### Records ###
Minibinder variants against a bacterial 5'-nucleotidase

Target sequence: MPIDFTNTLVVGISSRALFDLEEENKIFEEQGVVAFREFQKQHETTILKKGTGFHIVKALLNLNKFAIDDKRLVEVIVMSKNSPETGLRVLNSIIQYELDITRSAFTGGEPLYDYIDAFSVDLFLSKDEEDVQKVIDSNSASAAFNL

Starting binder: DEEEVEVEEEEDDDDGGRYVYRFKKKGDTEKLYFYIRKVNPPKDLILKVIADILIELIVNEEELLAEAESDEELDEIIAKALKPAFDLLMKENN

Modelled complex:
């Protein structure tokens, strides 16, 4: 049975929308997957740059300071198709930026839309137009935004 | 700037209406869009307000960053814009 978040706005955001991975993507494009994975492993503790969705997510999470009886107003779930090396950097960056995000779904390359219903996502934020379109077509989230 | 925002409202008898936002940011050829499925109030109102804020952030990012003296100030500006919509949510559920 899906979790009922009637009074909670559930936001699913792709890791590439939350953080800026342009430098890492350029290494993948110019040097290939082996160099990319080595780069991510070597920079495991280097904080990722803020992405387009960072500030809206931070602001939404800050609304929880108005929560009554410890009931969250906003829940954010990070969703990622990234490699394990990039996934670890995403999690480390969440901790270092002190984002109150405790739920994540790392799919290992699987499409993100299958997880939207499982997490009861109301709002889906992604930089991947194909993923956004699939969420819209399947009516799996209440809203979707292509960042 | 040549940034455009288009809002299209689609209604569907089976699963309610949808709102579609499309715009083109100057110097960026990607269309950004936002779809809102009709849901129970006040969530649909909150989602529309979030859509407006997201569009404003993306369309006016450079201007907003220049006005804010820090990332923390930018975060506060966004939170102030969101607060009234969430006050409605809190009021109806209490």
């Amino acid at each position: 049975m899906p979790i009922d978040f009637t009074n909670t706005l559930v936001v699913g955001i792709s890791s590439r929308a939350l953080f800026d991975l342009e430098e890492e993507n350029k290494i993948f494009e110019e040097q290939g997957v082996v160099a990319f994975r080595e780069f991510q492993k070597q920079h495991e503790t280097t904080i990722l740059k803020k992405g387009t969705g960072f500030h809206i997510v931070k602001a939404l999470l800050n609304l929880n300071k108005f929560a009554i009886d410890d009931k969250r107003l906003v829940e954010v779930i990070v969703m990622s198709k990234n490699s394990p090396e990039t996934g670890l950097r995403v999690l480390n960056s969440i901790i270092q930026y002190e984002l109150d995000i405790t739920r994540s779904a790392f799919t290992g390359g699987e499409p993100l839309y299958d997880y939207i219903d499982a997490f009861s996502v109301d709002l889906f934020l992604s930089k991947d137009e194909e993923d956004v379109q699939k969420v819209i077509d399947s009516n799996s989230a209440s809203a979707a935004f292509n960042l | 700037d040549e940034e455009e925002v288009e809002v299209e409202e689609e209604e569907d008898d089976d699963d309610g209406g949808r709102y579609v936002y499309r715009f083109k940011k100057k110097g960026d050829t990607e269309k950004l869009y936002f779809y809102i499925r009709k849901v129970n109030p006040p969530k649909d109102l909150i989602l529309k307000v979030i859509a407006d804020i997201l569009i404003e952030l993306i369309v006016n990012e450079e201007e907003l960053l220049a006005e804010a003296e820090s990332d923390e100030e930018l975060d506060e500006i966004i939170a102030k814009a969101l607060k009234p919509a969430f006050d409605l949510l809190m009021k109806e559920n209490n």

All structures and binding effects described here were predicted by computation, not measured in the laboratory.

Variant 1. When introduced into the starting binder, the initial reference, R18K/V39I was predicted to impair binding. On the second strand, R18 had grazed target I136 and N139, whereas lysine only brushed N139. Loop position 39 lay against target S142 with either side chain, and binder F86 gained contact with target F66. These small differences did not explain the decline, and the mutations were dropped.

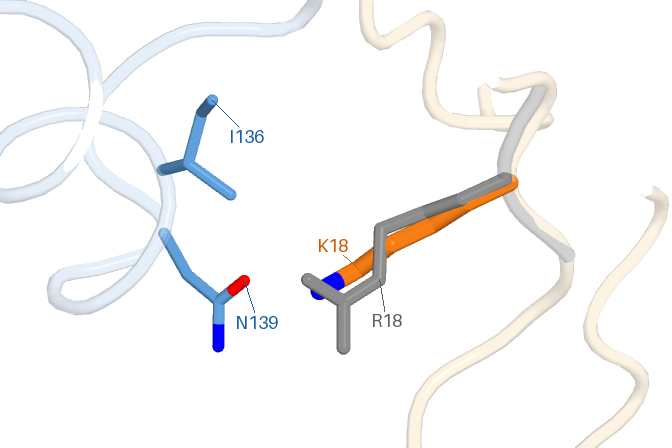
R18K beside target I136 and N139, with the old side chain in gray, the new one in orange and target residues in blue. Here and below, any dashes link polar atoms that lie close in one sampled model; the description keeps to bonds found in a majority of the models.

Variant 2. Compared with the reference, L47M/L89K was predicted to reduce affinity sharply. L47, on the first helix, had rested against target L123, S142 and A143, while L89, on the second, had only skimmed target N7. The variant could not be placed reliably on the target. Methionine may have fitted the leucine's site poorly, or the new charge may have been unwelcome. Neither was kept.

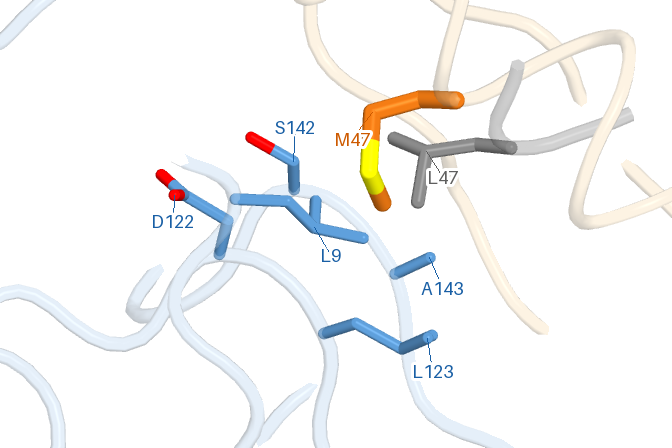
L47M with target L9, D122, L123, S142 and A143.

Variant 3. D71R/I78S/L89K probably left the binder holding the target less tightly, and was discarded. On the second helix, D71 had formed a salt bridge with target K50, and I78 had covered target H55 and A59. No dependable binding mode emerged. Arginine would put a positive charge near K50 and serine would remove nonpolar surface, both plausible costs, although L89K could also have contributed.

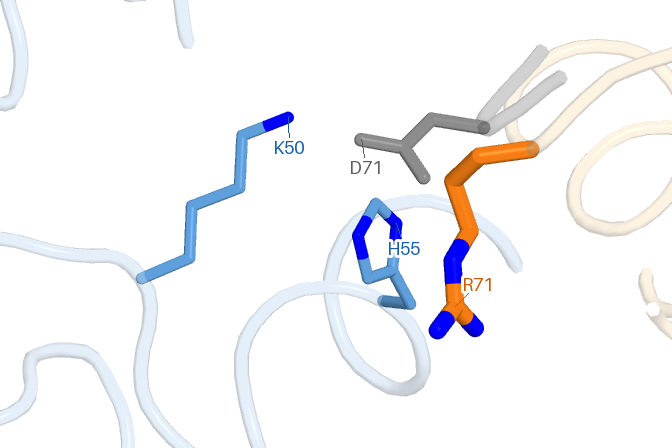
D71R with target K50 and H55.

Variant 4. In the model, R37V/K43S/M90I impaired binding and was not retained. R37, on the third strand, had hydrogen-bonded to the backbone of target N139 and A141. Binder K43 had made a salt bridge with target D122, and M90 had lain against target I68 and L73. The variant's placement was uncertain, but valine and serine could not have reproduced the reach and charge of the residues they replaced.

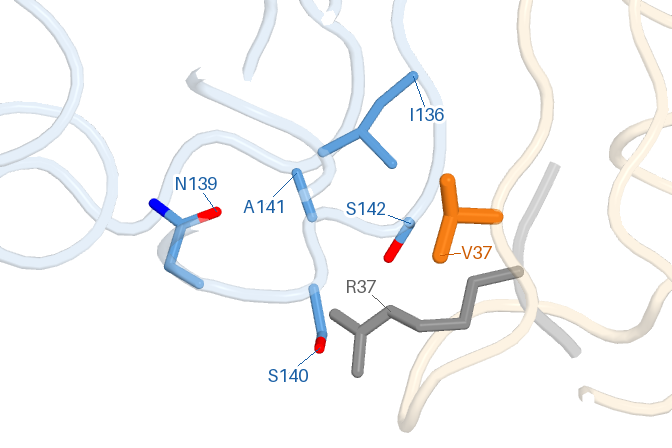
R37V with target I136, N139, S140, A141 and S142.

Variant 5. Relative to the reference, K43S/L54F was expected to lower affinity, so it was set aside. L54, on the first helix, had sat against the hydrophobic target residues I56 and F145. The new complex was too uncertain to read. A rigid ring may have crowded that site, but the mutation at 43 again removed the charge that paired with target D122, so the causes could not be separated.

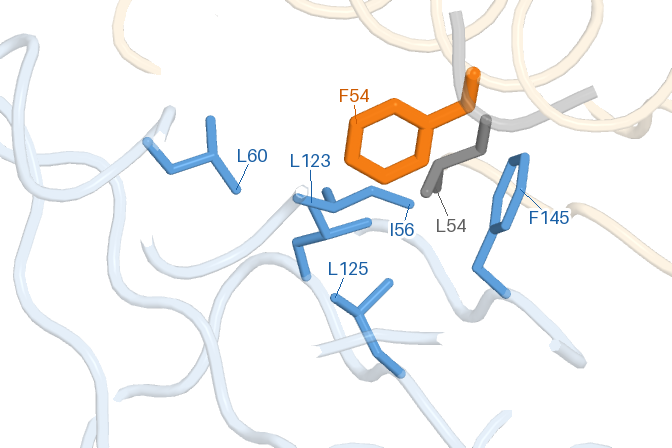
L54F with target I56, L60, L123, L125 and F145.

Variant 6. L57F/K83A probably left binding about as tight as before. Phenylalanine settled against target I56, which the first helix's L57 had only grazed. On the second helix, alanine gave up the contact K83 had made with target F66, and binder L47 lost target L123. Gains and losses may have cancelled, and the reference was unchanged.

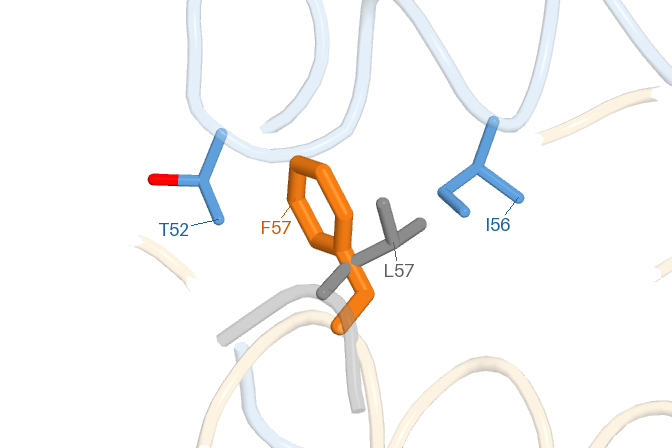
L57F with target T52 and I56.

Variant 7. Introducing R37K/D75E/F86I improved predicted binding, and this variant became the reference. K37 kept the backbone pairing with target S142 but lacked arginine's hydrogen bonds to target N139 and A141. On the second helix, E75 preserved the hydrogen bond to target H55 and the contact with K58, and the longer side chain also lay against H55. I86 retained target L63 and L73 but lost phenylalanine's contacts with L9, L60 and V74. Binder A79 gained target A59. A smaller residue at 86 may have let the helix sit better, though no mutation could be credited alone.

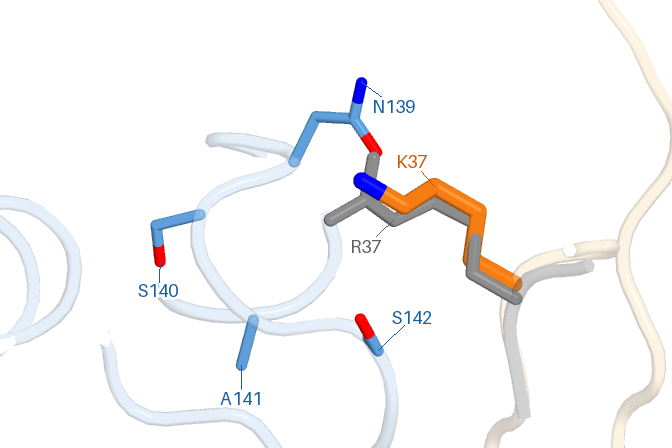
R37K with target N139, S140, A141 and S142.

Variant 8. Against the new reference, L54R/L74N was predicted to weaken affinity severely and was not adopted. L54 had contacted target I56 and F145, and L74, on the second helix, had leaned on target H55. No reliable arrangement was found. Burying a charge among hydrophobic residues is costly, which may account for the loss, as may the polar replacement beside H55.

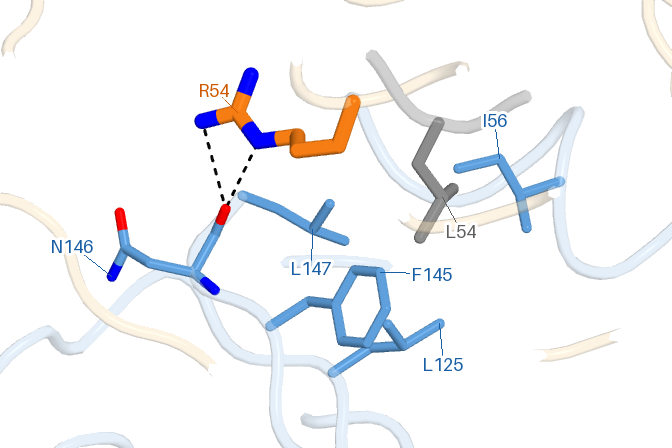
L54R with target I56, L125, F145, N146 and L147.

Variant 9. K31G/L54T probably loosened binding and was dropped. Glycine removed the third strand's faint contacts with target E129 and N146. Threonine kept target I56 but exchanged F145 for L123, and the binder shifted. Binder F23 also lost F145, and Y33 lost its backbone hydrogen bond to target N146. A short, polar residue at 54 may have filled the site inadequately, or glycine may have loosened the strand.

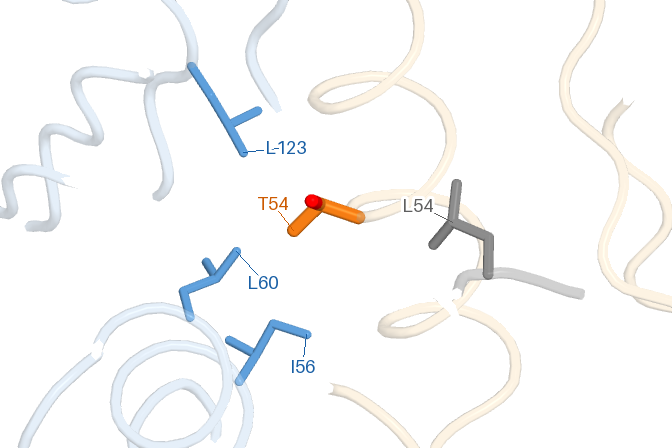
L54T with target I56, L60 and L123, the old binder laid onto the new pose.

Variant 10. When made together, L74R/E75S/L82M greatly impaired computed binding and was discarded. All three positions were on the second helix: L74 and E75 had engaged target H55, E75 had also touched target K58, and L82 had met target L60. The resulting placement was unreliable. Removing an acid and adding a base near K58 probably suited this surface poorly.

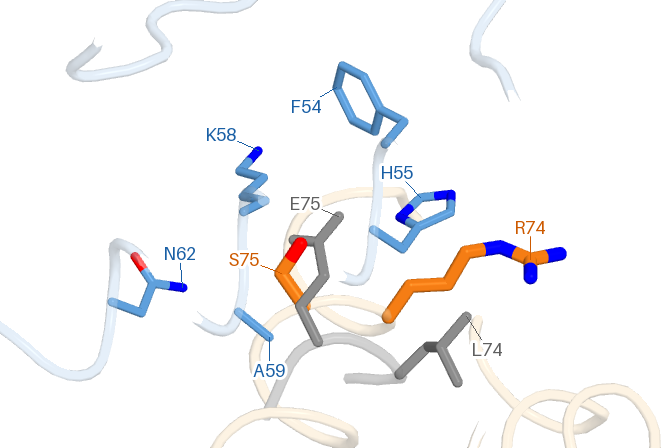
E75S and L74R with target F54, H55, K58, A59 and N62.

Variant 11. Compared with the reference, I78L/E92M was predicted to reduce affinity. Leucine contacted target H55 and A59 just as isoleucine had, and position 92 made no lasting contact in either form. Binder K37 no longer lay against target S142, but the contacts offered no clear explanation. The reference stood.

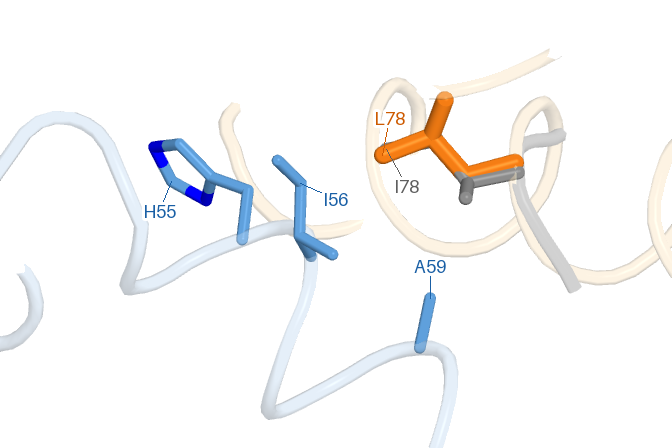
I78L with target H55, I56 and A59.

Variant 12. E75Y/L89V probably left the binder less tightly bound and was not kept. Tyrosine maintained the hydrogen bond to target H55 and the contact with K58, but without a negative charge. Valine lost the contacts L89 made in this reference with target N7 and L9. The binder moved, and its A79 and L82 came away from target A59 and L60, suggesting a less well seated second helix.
###
■ **Task prompt**
From the data above, determine how many lines hold "complex", and write only the number.

■ **Worked solution**
2